Я немного замялся, потом заговорил.

– Александр, – сказал я, – мне довелось быть в этом городе несколько лет назад, когда он был еще столицей Османской империи. Теперь я вижу его сейчас, когда он стал югоросским Константинополем. Сегодня это совсем другой город. Дома остались прежними, но люди в нем совсем другие. Вы навели тут жесточайший порядок, полицейские, или, как у вас их называют – «gorodoviе», стоят буквально на каждом шагу. Но при этом никто не выглядит забитым или несчастным, а все довольны. Почему?

– Понимаете, Сэм, – ответил Тамбовцев, – бывает порядок ради порядка, а бывает порядок ради людей. У нас как раз такой случай. Городовые стоят на каждом шагу, это да. Но пока не происходит ничего криминального, они ни во что не вмешиваются. Мы за эти строго следим. Если вы заблудились, смело подходите к любому и спрашивайте дорогу. Вам ответят со всем возможным тщанием.

– Хорошо, – сказал я, – запомню. Но, Александр, куда делись все эти воры, нищие попрошайки, грабители и убийцы, которыми город был переполнен в мой прошлый визит?

– Знаете, Сэм… – канцлер Тамбовцев на минуту задумался, – когда мы высадились в тогда еще турецком Стамбуле и взяли в плен самого султана, вся этой публика, огорченная подобным развитием событий, по своему обычаю тут же принялась громить христианские кварталы города и убивать иноверцев. Адмирал Ларионов приказал нашим солдатам немедленно остановить погром и резню. Для наведения порядка было разрешено применять любое оружие, за исключением, пожалуй, только тяжелых пушек.

– И вы их всех… – с некоторым испугом спросил я, признавая, впрочем, в душе необходимость таких жестких мер при столь трагических обстоятельствах.
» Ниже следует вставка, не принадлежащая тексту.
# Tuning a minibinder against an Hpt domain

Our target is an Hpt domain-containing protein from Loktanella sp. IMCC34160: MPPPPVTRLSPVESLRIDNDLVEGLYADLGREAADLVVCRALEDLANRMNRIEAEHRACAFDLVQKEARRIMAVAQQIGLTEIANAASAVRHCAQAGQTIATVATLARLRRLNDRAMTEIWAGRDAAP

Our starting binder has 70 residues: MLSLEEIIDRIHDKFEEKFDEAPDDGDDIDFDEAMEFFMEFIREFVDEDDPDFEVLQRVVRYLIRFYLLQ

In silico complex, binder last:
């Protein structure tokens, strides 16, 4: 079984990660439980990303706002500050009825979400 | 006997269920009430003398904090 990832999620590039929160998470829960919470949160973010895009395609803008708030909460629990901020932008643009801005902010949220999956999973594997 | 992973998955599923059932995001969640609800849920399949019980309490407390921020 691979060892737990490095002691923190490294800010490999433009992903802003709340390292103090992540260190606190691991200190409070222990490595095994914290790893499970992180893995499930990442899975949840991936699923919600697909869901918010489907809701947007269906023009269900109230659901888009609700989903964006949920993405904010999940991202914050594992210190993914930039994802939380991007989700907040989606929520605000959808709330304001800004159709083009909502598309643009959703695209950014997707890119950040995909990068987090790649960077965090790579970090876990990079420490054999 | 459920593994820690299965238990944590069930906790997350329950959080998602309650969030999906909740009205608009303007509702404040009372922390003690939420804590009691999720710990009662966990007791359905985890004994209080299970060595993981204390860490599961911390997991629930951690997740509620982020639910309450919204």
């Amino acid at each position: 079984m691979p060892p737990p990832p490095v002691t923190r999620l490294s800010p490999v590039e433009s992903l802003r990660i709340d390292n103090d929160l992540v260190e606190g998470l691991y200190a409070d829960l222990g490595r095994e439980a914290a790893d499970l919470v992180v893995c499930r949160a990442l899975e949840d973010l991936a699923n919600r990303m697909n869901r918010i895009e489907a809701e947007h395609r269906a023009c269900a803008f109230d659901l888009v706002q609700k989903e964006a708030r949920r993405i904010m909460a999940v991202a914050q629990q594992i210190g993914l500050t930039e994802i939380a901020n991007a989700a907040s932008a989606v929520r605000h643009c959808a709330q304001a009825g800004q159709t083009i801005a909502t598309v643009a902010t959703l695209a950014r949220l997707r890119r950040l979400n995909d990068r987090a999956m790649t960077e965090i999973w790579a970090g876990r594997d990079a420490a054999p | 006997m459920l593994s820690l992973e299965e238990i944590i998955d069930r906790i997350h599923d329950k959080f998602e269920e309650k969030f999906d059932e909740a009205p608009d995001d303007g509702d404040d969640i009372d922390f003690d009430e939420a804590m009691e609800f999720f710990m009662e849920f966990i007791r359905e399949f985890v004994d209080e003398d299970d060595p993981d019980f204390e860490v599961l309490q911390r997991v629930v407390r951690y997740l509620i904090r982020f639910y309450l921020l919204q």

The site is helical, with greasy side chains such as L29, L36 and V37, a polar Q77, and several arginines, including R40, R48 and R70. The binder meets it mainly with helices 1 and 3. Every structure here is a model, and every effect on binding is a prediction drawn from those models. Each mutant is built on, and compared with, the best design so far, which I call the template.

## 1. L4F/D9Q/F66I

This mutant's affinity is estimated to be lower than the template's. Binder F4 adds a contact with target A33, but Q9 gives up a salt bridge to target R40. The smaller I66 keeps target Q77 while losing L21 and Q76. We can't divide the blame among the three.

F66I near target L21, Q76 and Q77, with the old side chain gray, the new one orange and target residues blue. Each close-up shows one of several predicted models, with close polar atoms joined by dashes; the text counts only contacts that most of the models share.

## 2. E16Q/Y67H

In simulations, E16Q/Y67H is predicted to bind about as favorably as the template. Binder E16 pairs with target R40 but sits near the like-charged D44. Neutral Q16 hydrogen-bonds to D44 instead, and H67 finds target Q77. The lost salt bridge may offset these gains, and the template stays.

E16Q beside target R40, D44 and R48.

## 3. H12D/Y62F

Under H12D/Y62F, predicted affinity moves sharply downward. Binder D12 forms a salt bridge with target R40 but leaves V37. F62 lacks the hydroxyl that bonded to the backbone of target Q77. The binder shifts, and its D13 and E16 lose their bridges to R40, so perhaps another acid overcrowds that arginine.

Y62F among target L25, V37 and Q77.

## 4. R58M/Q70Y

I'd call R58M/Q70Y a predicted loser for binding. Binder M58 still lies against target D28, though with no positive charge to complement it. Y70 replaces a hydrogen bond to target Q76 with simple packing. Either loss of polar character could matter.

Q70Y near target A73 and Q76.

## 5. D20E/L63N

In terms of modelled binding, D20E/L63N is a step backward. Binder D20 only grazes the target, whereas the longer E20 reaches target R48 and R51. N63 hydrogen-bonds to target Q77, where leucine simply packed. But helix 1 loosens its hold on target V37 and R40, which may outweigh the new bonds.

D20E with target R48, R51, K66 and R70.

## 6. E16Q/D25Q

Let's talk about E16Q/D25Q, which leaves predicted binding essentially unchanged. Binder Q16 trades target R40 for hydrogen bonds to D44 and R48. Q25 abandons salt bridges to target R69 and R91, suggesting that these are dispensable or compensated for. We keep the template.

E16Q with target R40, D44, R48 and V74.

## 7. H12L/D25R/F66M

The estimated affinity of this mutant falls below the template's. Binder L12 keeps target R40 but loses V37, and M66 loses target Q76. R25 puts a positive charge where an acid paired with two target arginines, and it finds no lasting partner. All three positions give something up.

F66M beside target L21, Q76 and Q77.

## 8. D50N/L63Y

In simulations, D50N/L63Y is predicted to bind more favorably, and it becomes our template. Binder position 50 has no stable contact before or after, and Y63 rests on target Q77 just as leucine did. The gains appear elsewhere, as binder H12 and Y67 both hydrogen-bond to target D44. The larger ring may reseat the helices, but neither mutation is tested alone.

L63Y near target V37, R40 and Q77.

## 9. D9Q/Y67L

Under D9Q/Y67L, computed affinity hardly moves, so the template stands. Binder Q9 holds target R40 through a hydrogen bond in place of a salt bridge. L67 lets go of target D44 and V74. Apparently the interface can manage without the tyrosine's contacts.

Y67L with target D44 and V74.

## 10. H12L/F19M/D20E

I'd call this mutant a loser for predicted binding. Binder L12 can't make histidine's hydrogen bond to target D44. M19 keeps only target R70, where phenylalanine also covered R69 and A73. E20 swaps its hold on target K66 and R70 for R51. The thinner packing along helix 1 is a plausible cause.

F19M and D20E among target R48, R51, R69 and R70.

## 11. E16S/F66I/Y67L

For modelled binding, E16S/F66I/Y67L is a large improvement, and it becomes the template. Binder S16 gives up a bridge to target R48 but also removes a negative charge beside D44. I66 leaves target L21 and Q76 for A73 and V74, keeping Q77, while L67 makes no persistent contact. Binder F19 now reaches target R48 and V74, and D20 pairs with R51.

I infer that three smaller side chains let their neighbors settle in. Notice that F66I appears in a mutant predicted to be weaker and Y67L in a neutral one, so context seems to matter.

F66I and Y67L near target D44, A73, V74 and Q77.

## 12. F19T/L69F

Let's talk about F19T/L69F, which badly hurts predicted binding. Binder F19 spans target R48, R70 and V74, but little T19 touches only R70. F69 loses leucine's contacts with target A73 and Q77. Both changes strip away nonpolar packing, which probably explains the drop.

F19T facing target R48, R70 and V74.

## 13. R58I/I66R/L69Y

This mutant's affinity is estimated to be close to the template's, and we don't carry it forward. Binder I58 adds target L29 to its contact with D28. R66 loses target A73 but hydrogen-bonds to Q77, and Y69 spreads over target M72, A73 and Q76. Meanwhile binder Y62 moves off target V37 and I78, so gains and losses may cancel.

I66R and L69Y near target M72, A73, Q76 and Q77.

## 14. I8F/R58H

– Ну, не совсем всех, – ответил Тамбовцев, – но самых кровожадных и буйных – точно. Потом, когда Черное море было окончательно очищено от остатков турецкого флота, к нам на помощь прибыли греки из России, по большей части служившие в русской армии. С их помощью мы смогли создать из местных жителей отряды Национальной гвардии, совместно с которыми окончательно взяли под контроль город и окрестности. Они то и помогли нам навести тот самый образцовый порядок, который вас так удивил. Одновременно КГБ разыскивало сбежавших участников погрома, на чьих руках была кровь невинных жертв. После суда и приговора они попадали туда, куда им была единственная дорога – на виселицу. И это даже было гуманно, ведь родственники убитых ими людей хотели их – как это у вас называется – линчевать. Тогда, поняв, что прежней жизни уже для них не будет, разбойники и убийцы стали переправляться через Босфор, ища спасения в тех землях, на которые еще не распространилась наша власть. Вместе с ними бежали и чиновники бывшей султанской администрации. Многие так торопились унести ноги, что, прихватив золото, бросили на произвол судьбы свои гаремы. Золото им, впрочем, чаще всего увезти не удалось. На приграничных таможнях нажитое взятками и грабежами имущество и ценности конфисковывались. Беглецам оставляли лишь небольшую сумму на обзаведение имуществом на новом месте жительства. Что же касается их брошенных жен, то мы взяли этих несчастных женщин с их детьми, оставшихся без кормильца, под свою опеку. Сходите в наш военный госпиталь – он тут рядом – в нем живут те из них, что не нашли еще себе нового мужа или же подходящую работу.